Photographer Diàna Markosian is raising funds for Armenian genocide survivors

Photographer Diàna Markosian is raising funds for Armenian genocide survivors
Changing lives through limited-edition prints — When Diàna Markosian tracked down three survivors of the Armenian genocide, their stories helped her understand her own roots. In Huck 52 - The Documentary Photography Special III she shares the story of their collaborative journey. Now, as she launches a print sale in a bid to raise funds, she’s found a way to give something back.

The refugee crisis unfurling across Europe may feel unprecedented in form and scale, or unlike anything our generation has seen before. But the story of displacement – of being driven from your home – traces a dark arc back through time.

In 1915, untold thousands of people fled present-day Turkey to escape the Armenian genocide. The Ottoman government had embarked on the “systematic extermination” of the Armenian minority, whose historical homeland sat within the Ottoman Empire. Intellectuals and men were rounded up and killed, and everyone else – women, children, the elderly and frail – were sent on death marches into the Syrian desert. History failed to document their lives; between 800,000 to 1.5 million people were killed. But there are stories of survival.

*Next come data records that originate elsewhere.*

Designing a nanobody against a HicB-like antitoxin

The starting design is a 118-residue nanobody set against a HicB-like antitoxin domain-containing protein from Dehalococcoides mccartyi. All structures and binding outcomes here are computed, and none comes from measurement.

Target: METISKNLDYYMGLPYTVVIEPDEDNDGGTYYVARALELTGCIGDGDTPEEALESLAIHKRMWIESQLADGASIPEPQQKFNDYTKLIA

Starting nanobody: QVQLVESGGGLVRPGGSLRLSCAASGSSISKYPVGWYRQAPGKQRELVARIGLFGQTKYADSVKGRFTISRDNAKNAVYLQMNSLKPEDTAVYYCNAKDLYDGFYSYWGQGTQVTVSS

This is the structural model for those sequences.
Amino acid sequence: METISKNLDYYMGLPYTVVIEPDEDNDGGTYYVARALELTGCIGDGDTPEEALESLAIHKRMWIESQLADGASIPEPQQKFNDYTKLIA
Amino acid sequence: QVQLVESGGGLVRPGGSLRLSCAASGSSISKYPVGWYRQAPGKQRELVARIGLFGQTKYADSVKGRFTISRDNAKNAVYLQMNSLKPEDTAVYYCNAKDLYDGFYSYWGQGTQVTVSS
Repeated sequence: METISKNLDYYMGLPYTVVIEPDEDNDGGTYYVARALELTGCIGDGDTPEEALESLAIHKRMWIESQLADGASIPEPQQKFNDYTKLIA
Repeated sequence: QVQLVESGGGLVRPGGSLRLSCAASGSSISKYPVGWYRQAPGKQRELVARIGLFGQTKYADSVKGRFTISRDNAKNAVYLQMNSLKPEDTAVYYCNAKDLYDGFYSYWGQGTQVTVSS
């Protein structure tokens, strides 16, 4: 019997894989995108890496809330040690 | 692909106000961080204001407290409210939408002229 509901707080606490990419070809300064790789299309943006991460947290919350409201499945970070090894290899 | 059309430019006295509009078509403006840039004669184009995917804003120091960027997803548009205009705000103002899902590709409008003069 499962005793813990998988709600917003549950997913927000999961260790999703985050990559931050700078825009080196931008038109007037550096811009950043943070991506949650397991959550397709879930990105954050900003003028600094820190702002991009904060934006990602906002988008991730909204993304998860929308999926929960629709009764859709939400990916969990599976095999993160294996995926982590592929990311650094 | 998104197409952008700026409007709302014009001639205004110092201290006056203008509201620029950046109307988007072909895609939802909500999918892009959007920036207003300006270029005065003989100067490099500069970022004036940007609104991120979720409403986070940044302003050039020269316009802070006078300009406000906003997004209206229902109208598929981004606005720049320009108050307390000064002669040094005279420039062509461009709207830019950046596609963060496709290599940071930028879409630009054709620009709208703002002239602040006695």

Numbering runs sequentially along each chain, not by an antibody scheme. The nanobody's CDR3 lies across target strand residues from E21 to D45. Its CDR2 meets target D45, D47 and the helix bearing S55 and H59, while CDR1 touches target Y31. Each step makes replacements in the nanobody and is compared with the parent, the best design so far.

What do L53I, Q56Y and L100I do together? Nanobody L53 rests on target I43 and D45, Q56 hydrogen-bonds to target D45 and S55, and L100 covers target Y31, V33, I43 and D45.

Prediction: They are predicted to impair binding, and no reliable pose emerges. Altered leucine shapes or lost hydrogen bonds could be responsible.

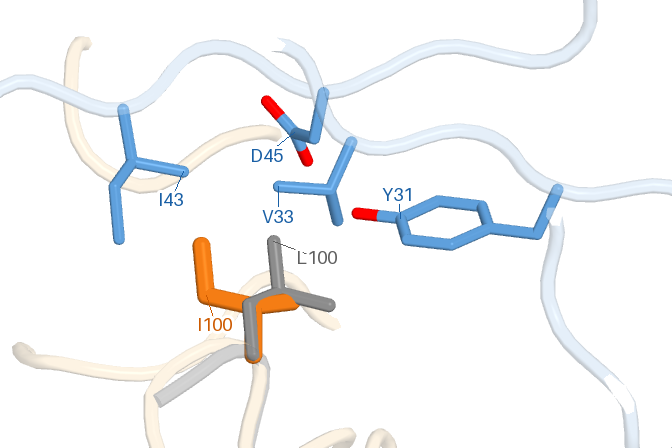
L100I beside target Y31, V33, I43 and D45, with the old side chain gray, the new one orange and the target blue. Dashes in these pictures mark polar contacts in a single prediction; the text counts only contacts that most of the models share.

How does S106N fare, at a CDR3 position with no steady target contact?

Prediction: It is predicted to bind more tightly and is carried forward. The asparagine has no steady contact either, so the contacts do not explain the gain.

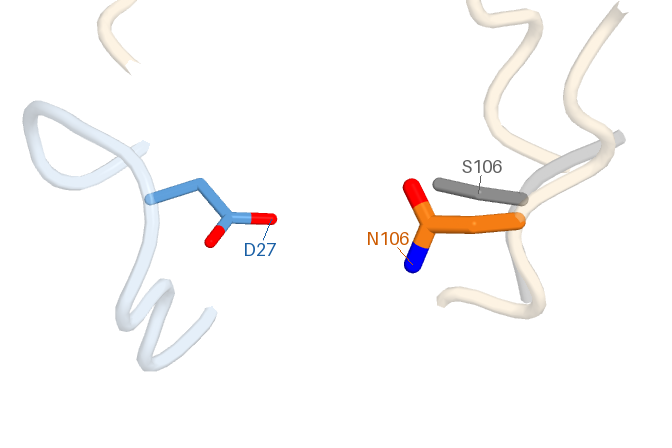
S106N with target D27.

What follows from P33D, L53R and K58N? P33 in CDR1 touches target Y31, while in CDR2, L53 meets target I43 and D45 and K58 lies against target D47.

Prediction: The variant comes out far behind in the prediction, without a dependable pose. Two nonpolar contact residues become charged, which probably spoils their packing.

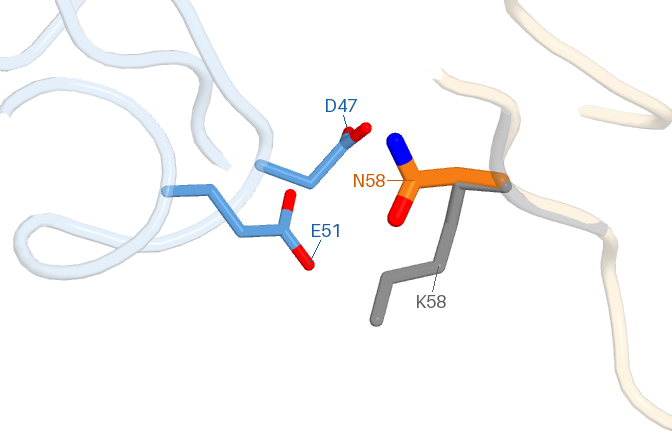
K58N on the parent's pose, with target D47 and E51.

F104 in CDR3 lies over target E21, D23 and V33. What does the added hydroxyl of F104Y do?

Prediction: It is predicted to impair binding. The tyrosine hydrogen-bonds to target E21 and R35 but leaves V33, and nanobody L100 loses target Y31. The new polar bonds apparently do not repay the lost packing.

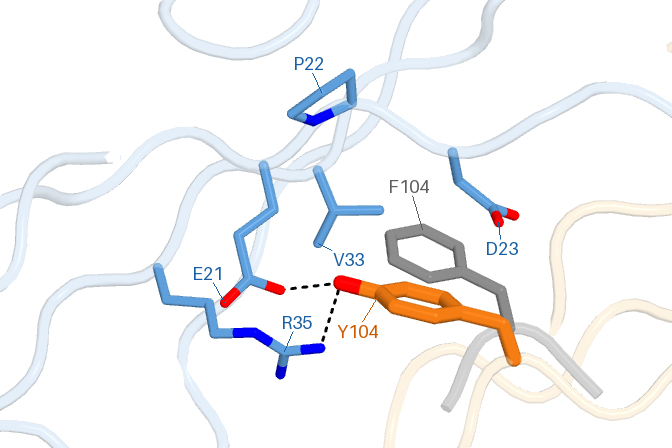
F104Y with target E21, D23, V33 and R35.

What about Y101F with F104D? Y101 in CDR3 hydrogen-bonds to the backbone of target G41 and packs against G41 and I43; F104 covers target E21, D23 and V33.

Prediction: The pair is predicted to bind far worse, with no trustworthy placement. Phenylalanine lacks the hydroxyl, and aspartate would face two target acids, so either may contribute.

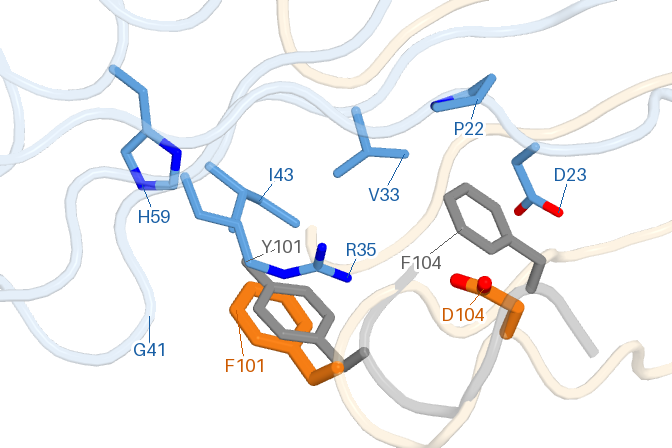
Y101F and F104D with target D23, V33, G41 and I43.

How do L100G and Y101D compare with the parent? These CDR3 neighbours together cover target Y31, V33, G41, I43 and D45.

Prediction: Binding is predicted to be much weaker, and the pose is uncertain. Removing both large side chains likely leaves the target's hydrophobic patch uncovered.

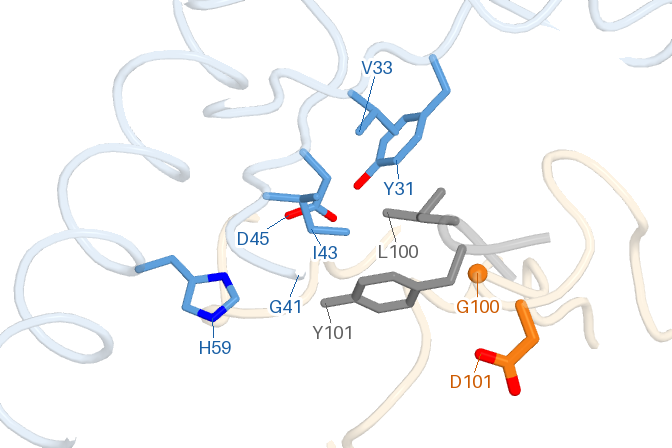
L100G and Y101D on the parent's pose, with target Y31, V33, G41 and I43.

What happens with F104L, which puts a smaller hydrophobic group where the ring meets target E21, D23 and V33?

A hundred years on, Armenian-American photographer Diàna Markosian has connected with three survivors living in Armenia and re-embedded their names in history. Yepraksia Gevorgyan, Movses Haneshyan and Mariam Sahakyan fled their homes as children, but their homeland never really left them. Telling their story posed a particular type of challenge, so instead of simply documenting their present lives Diàna found a way to reconnect the three survivors with the warmer moments of their pasts.

Mariam Sahakyan, 101, was born in Sason, Turkey, which was a major site of massacres. . She escaped to Syria with her mother and older brother, whom they dressed as a girl for safety.

Mariam Sahakyan, 101, was born in Sason, Turkey, which was a major site of massacres. She escaped to Syria with her mother and older brother, whom they dressed as a girl for safety.

“When I told each of the survivors I was going to visit their former homes in Turkey, they asked me to fulfil a wish,” says Diàna. “Movses, from Musa Dagh, wanted me to find his church and leave his image there. Yepraksia, from Kars, asked me to find her older brother whom she was separated from after the genocide. Mariam, from Sason, requested a handful of Turkish soil for her to be buried in.”

Those personal histories came together as 1915, a photography project that saw Diàna travelling to and from Turkey to make images of each survivor’s former home. Today, those photographs hang on the three centurion’s walls, like a window facing back through time. But Diàna is determined to affect some kind change that can pull them forward, too.

Yepraksia Gevorgyan, now 110, escaped by crossing the river to what is now present-day Armenia. She watched the Ottomans kill the Armenians, throwing their bodies into the water, which she described as "red, full of blood."

Yepraksia Gevorgyan, now 110, escaped by crossing the river to what is now present-day Armenia. She watched the Ottomans kill the Armenians, throwing their bodies into the water, which she described as “red, full of blood.”

“I wanted to give back in some way, but was unsure of how to go about it,” she explains. “I decided to launch a print sale because it’s the one thing I could do as a photographer to help these individuals who have lived most of their life unnoticed.”

The sale, launched in partnership with London-based photo lab Genesis Imaging, consists of five prints in limited-edition runs of ten. Diàna hopes to raise $10,000 for each survivor and their families, in the hope that they may live out their final years with more than just basic necessities.

Once the capital of an ancient Armenian Kingdom, Ani, was known as the "city of 1,001 churches." After the genocide, Turkey cut Armenia from its history, with no mention of who built or inhabited it. Today, the city remains abandoned, apart from the occasional presence of Turkish border guards.

Once the capital of an ancient Armenian Kingdom, Ani, was known as the “city of 1,001 churches.” After the genocide, Turkey cut Armenia from its history, with no mention of who built or inhabited it. Today, the city remains abandoned, apart from the occasional presence of Turkish border guards.

“So much of our profession is about taking — and I found myself in a rare position, where my role shifted from photographer to active participant,” says Diàna. “I think this is the first time I am seeing my own photography change the lives of those who I profiled. I noticed the impact when I delivered the backdrops of their homelands, but then I followed up with them last week, and found that each of the survivors had pasted it in their bedroom. It really moved me. I felt like I had done something worthwhile. Perhaps it is just for a tiny amount of people, but at least I’ve had some sort of impact, which is a lot more than I could have said a few years ago about my work.”